§ WORK INSTRUCTION: The word "Amino" marks the lines you need; copy each of them from the data.

§ GIVEN INFORMATION:
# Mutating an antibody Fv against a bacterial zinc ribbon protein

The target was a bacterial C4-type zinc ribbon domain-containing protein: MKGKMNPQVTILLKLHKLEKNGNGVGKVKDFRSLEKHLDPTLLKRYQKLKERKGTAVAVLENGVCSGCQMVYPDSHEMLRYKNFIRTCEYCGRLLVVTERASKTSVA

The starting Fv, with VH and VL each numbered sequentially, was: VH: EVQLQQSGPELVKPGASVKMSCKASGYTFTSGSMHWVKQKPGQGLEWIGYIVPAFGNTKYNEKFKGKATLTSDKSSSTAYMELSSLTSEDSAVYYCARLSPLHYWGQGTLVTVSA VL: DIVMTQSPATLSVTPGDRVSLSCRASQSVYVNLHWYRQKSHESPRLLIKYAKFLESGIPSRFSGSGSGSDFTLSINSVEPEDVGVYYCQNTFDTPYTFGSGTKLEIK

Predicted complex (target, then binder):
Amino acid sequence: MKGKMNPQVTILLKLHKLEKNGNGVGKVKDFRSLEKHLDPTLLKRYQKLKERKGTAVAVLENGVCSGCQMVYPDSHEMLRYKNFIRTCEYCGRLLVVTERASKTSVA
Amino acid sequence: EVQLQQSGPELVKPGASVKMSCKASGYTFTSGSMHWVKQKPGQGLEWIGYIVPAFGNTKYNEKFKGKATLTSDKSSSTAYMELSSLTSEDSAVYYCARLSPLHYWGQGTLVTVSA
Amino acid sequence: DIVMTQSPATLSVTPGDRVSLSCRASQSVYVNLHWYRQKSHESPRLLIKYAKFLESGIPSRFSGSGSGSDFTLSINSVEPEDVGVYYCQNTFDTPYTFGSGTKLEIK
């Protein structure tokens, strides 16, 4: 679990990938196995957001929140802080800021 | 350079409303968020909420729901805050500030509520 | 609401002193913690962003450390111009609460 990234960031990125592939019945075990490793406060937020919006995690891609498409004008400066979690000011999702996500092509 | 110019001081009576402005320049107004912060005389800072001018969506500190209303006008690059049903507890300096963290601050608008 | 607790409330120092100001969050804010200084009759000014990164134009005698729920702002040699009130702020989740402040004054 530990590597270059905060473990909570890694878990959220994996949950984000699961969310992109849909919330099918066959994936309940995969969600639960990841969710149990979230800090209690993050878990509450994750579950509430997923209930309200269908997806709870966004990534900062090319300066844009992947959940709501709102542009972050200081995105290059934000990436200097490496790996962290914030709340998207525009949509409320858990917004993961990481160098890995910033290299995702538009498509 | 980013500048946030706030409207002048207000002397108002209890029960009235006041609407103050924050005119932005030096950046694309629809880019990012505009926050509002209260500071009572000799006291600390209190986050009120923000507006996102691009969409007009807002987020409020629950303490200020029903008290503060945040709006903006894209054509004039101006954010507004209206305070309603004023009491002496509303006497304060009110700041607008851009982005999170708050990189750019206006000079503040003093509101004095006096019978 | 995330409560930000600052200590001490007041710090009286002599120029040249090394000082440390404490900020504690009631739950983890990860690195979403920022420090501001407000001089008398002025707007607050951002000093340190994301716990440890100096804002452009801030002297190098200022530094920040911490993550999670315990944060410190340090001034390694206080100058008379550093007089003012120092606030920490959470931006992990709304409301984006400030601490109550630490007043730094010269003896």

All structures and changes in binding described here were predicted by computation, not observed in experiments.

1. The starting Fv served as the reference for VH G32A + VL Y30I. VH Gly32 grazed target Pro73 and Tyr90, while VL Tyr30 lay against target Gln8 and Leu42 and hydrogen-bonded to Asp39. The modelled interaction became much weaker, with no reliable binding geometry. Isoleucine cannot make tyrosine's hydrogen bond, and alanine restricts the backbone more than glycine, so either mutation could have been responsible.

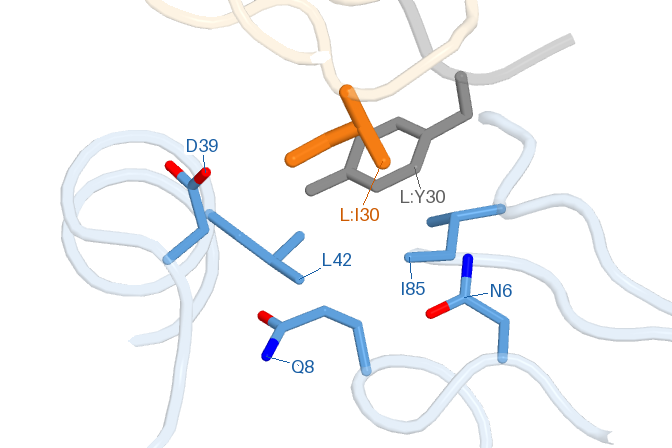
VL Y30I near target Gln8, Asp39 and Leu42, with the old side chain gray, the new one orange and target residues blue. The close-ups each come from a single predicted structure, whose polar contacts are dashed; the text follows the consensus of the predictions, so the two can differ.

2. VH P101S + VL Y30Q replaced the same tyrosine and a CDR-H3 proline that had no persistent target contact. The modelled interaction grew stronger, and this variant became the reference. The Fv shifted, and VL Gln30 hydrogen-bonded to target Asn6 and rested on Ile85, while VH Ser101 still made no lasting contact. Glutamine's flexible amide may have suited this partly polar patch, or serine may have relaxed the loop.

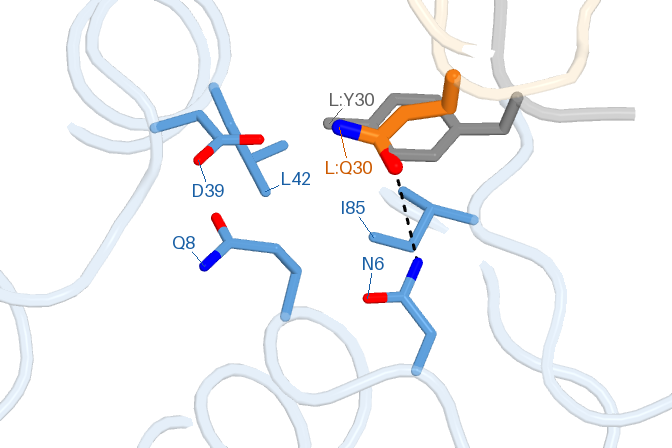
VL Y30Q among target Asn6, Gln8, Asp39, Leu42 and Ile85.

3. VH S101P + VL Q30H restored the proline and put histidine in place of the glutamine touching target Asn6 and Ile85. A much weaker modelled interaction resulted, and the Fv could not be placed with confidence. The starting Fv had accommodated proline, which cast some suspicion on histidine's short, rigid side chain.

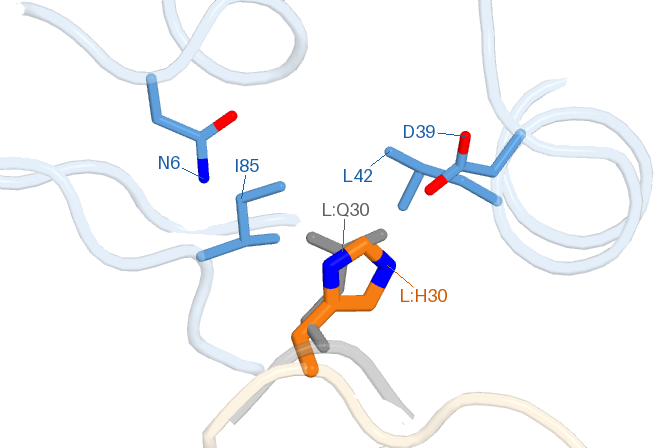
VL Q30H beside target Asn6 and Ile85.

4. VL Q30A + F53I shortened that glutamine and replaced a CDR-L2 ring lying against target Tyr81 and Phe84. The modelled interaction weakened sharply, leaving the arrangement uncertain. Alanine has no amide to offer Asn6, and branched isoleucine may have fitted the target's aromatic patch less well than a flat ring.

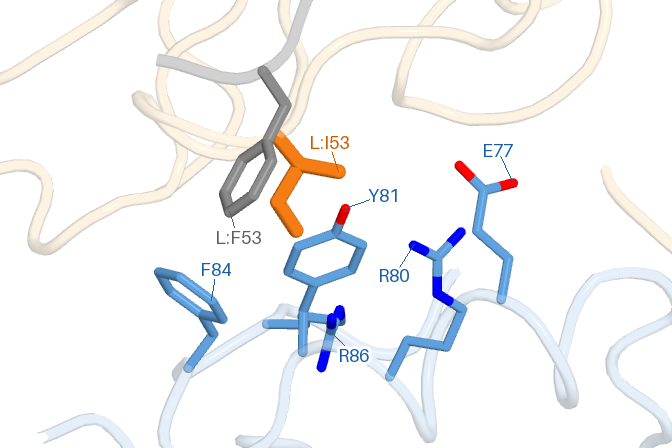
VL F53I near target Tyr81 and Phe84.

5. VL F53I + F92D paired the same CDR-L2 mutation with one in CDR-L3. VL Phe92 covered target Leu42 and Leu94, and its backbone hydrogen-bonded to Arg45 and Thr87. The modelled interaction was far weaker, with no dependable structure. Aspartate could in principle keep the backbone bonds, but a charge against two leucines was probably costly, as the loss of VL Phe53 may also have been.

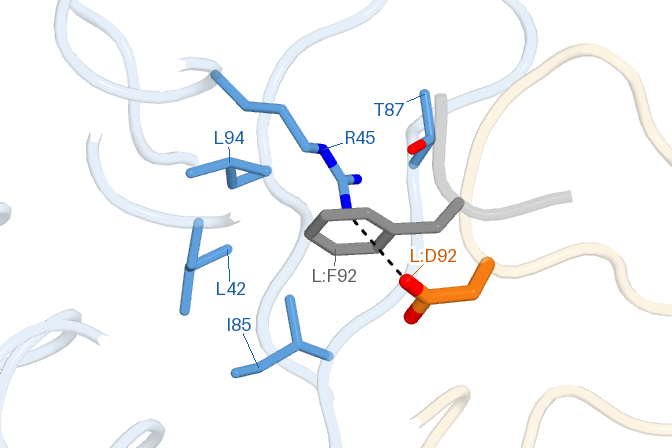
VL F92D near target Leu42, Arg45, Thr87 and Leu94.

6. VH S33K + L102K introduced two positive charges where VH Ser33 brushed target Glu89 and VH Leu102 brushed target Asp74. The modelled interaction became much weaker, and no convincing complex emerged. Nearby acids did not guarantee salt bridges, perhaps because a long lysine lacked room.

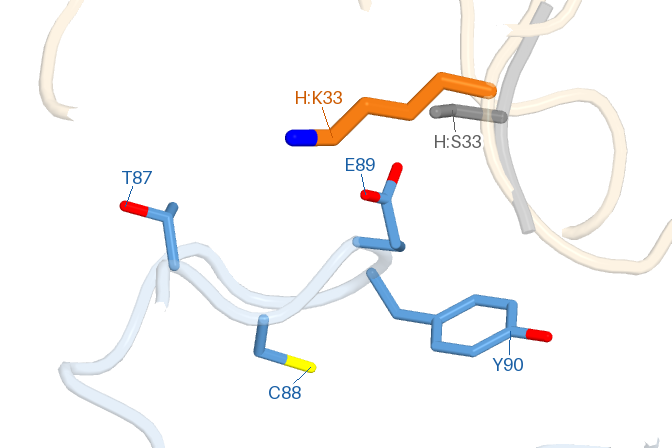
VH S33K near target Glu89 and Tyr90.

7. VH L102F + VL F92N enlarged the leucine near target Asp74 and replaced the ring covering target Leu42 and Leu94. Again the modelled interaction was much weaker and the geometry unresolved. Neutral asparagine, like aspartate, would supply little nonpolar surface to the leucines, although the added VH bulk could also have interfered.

§ COMPLETED TASK:
Amino acid sequence: MKGKMNPQVTILLKLHKLEKNGNGVGKVKDFRSLEKHLDPTLLKRYQKLKERKGTAVAVLENGVCSGCQMVYPDSHEMLRYKNFIRTCEYCGRLLVVTERASKTSVA
Amino acid sequence: EVQLQQSGPELVKPGASVKMSCKASGYTFTSGSMHWVKQKPGQGLEWIGYIVPAFGNTKYNEKFKGKATLTSDKSSSTAYMELSSLTSEDSAVYYCARLSPLHYWGQGTLVTVSA
Amino acid sequence: DIVMTQSPATLSVTPGDRVSLSCRASQSVYVNLHWYRQKSHESPRLLIKYAKFLESGIPSRFSGSGSGSDFTLSINSVEPEDVGVYYCQNTFDTPYTFGSGTKLEIK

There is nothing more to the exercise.